Testing the heavy metal adsorption capacity: inoculating the seed solution into a fermentation solution with the heavy metal concentration of 60mg/L according to the proportion of 2%, fermenting for 48h at the temperature of 26-35 ℃ at the speed of 120-200r/min, taking a culture medium without inoculating bacteria as a contrast, carrying out three groups of parallel operations, centrifuging the 24h and 48h fermentation solution, then adding 3ml of supernatant, adding 3ml of concentrated nitric acid, and adding water to dilute to 45ml, thus obtaining the sample to be detected. The total metal ion concentration remaining in the fermentation broth was determined by ICP-MS (inductively coupled plasma mass spectrometry).
The result is shown in figure 1, the strain (Edaphovirga sp.) CGMCC No.15748 has the advantages that the Pb adsorption rate reaches 40 +/-1.63 percent, the Cd adsorption rate reaches 37.5 +/-1.2 percent, the Pb adsorption rate reaches 70 +/-1.22 percent and the Cd adsorption rate reaches 67.5 +/-2.04 percent at 24 hours, and the strain shows strong heavy metal adsorption capacity.

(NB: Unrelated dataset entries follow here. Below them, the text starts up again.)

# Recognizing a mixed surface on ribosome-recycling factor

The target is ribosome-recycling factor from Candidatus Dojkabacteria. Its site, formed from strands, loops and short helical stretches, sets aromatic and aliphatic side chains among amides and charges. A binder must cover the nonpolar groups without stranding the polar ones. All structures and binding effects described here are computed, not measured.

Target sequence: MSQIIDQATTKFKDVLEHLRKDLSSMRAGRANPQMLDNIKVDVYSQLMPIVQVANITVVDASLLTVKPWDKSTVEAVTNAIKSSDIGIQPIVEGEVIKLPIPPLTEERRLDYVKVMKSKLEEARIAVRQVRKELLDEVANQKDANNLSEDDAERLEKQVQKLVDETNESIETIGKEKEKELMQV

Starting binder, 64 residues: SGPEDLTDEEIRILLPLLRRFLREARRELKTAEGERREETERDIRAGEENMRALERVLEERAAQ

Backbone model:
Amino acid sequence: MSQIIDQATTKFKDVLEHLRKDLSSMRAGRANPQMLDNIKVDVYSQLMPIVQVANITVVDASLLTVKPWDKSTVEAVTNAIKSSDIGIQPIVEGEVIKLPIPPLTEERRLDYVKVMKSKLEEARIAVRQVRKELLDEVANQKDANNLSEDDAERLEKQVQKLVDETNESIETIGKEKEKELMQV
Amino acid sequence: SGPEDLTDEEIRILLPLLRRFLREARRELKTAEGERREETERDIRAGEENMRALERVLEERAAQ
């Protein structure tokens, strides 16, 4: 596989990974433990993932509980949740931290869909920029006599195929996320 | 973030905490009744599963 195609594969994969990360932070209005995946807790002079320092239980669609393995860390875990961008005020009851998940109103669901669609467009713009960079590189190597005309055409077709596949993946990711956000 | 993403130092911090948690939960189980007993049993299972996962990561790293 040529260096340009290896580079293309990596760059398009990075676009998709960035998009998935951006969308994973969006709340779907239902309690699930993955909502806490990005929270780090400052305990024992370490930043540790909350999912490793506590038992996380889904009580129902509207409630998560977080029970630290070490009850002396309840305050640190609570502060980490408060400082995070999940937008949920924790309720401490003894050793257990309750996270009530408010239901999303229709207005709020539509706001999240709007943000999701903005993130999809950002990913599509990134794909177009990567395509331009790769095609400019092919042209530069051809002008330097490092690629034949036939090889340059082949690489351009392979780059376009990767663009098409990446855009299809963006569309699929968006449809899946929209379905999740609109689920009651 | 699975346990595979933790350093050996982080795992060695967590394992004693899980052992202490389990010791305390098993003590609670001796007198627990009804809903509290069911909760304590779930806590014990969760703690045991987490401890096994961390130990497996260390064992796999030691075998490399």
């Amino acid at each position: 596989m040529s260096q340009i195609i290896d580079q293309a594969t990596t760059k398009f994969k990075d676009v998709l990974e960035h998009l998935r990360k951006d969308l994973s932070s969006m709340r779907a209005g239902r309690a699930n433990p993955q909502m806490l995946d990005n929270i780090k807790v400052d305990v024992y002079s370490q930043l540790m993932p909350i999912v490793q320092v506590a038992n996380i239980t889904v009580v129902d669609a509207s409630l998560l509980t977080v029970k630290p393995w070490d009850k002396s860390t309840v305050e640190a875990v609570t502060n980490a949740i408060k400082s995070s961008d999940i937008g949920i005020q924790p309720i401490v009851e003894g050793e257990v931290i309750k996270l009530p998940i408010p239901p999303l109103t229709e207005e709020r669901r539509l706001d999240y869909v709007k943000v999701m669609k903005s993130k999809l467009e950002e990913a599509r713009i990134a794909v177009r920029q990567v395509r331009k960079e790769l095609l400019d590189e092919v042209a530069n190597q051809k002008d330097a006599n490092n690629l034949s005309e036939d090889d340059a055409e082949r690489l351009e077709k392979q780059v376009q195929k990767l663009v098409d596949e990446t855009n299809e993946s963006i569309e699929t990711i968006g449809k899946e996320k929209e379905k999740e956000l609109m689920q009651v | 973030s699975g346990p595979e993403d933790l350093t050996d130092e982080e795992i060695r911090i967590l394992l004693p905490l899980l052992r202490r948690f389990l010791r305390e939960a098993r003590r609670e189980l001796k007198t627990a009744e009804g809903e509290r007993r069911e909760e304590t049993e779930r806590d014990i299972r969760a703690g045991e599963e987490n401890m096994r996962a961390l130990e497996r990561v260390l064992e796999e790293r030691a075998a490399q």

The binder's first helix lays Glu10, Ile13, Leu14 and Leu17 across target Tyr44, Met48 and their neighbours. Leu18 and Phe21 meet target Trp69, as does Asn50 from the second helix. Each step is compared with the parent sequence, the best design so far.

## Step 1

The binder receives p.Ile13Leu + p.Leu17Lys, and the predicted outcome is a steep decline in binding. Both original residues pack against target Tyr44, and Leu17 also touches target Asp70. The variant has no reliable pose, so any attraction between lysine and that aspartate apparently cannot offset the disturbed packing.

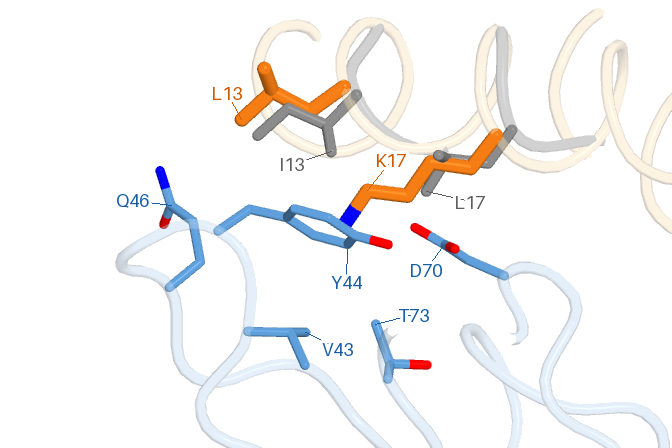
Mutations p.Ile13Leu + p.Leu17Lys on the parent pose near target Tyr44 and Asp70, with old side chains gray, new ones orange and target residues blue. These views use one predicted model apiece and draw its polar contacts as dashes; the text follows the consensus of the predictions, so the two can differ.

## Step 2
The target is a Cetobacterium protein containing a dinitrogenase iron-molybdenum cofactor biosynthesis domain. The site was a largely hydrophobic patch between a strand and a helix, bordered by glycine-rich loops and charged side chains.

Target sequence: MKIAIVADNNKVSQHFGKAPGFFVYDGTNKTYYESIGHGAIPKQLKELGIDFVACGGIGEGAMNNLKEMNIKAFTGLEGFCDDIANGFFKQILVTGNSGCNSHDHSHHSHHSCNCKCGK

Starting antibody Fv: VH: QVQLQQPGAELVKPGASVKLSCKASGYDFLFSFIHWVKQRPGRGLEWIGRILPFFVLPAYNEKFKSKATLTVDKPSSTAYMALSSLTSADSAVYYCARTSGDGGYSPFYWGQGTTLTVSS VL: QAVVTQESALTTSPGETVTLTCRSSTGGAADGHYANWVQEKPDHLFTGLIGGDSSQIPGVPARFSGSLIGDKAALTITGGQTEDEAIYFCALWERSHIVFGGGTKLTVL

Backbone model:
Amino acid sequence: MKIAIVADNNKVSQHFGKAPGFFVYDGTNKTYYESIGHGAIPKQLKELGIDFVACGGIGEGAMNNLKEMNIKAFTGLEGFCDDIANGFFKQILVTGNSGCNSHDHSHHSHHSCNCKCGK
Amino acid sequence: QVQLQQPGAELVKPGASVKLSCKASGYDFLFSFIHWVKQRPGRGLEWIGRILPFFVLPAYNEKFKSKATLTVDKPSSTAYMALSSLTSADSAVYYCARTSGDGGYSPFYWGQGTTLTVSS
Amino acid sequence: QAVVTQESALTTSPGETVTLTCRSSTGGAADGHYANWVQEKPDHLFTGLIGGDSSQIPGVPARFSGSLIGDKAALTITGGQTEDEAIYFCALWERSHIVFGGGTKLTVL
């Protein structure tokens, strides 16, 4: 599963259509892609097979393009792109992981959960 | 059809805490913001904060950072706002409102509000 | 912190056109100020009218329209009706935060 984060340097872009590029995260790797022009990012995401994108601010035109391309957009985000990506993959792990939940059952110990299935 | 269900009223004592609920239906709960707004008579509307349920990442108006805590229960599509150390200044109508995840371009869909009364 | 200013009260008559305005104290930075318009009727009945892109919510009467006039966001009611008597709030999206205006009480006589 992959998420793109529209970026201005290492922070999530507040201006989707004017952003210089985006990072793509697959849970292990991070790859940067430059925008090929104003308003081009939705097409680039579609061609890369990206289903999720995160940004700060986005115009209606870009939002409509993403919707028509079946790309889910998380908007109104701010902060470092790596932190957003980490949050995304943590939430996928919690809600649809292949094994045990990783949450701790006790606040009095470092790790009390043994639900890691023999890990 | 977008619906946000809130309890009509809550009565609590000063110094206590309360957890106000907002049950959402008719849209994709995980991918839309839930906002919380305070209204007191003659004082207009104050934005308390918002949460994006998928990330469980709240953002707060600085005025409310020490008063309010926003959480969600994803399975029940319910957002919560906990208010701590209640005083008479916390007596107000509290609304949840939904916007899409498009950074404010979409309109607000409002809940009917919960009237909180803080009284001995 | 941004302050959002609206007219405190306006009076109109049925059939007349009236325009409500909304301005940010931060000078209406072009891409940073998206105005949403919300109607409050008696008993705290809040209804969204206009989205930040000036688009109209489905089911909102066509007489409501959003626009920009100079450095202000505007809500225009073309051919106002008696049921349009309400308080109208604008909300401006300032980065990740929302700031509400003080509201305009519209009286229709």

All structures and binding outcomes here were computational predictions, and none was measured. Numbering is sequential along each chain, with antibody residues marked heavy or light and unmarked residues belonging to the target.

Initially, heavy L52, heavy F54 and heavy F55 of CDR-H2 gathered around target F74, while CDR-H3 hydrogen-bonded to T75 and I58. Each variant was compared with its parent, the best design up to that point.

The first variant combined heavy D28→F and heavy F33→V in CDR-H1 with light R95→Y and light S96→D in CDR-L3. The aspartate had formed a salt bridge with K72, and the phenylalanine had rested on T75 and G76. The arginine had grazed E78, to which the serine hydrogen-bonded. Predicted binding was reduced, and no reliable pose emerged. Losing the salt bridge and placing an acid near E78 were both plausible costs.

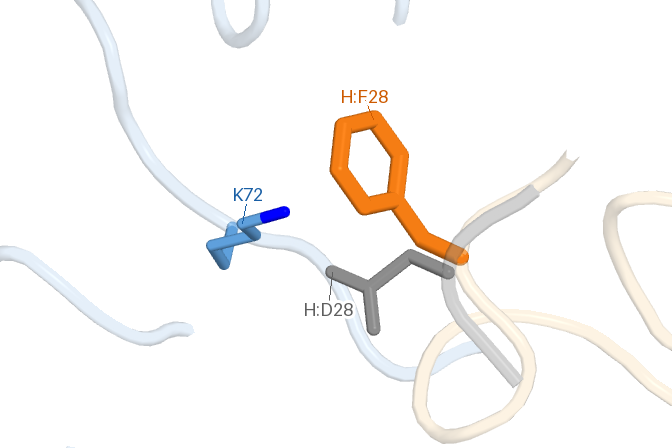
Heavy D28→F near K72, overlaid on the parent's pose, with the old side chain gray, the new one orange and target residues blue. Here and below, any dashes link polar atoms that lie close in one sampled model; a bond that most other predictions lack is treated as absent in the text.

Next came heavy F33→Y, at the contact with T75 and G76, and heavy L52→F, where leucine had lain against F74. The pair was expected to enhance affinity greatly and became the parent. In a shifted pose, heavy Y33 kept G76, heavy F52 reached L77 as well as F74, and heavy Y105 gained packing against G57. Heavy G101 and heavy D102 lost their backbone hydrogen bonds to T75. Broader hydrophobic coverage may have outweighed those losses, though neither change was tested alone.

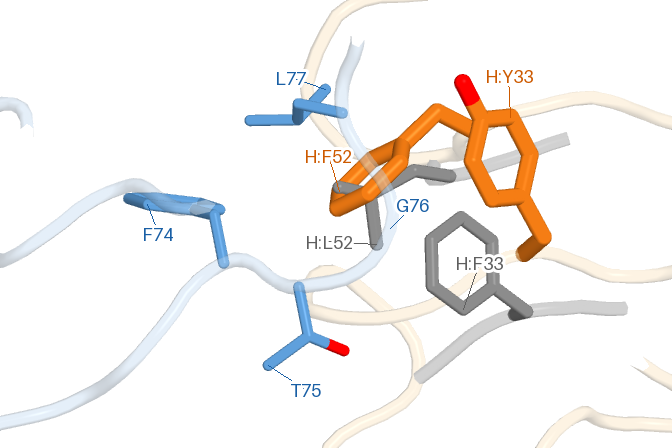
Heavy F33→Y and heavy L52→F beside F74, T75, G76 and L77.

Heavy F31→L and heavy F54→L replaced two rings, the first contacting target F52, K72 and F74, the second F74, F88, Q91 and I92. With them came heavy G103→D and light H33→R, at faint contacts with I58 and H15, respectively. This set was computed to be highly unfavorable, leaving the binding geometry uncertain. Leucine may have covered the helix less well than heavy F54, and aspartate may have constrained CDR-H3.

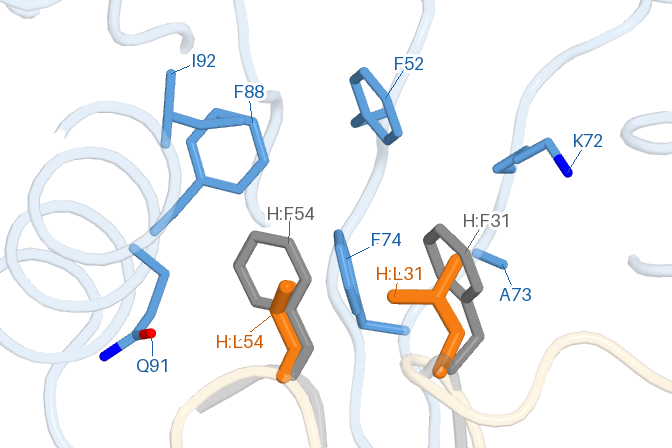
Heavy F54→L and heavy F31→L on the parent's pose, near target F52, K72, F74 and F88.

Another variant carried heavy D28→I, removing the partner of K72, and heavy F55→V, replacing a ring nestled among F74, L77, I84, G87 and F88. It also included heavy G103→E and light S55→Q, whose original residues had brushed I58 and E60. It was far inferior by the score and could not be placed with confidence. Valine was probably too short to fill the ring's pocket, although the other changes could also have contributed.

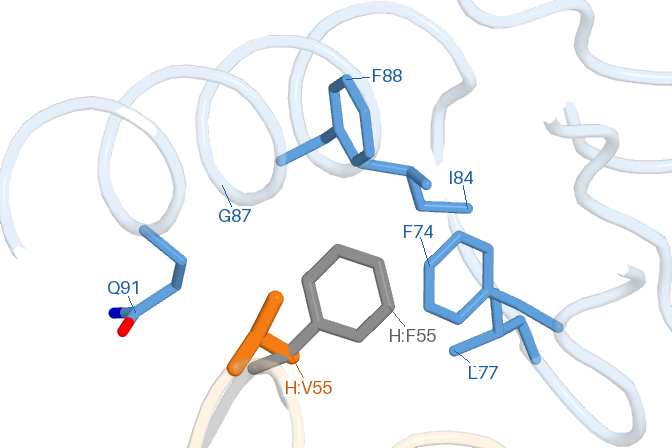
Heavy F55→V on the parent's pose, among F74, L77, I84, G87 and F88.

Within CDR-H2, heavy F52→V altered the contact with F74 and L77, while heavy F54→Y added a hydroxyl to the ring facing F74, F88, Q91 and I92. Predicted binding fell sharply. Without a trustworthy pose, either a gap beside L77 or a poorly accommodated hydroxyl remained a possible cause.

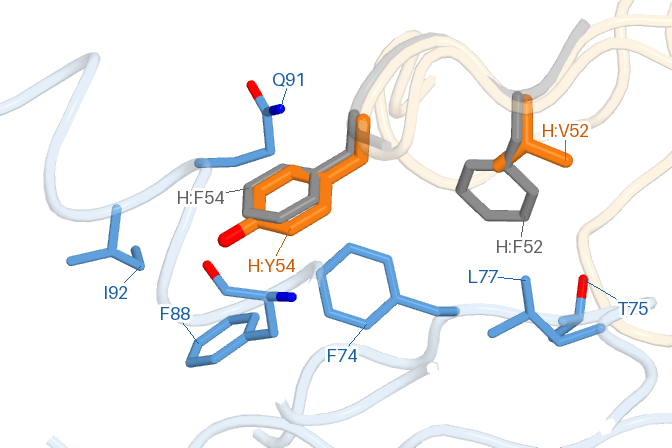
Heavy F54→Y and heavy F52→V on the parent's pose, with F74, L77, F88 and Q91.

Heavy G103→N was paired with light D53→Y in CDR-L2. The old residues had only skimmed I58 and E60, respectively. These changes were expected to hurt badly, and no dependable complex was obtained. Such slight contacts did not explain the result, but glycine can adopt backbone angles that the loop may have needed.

Example 2 Strain (Edaphovirga sp.) CGMCC No.15748 phosphate solubilizing action
Preparation of PKO medium: 0.5% of tricalcium phosphate, 1-5% of sucrose, 0.1-1% of ammonium sulfate, 0.01-0.1% of yeast powder, 0.01-0.1% of sodium chloride, 0.01% of anhydrous magnesium sulfate, 0.02% of potassium chloride, 3ml of 1% manganese sulfate, 3ml of 1% ferrous sulfate, 18g of agar and 1000ml of distilled water, wherein the pH value is 7, and the mixture is sterilized at 121 ℃ for 30 min.
A phosphorus ring dissolving method: inoculating a strain (Edaphovirga sp.) with CGMCC No.15748 point on a PKO culture medium, placing the strain in an incubator at 26-35 ℃ for culturing for 3-4d, observing a transparent ring, and primarily determining that the strain has the phosphate-solubilizing capability.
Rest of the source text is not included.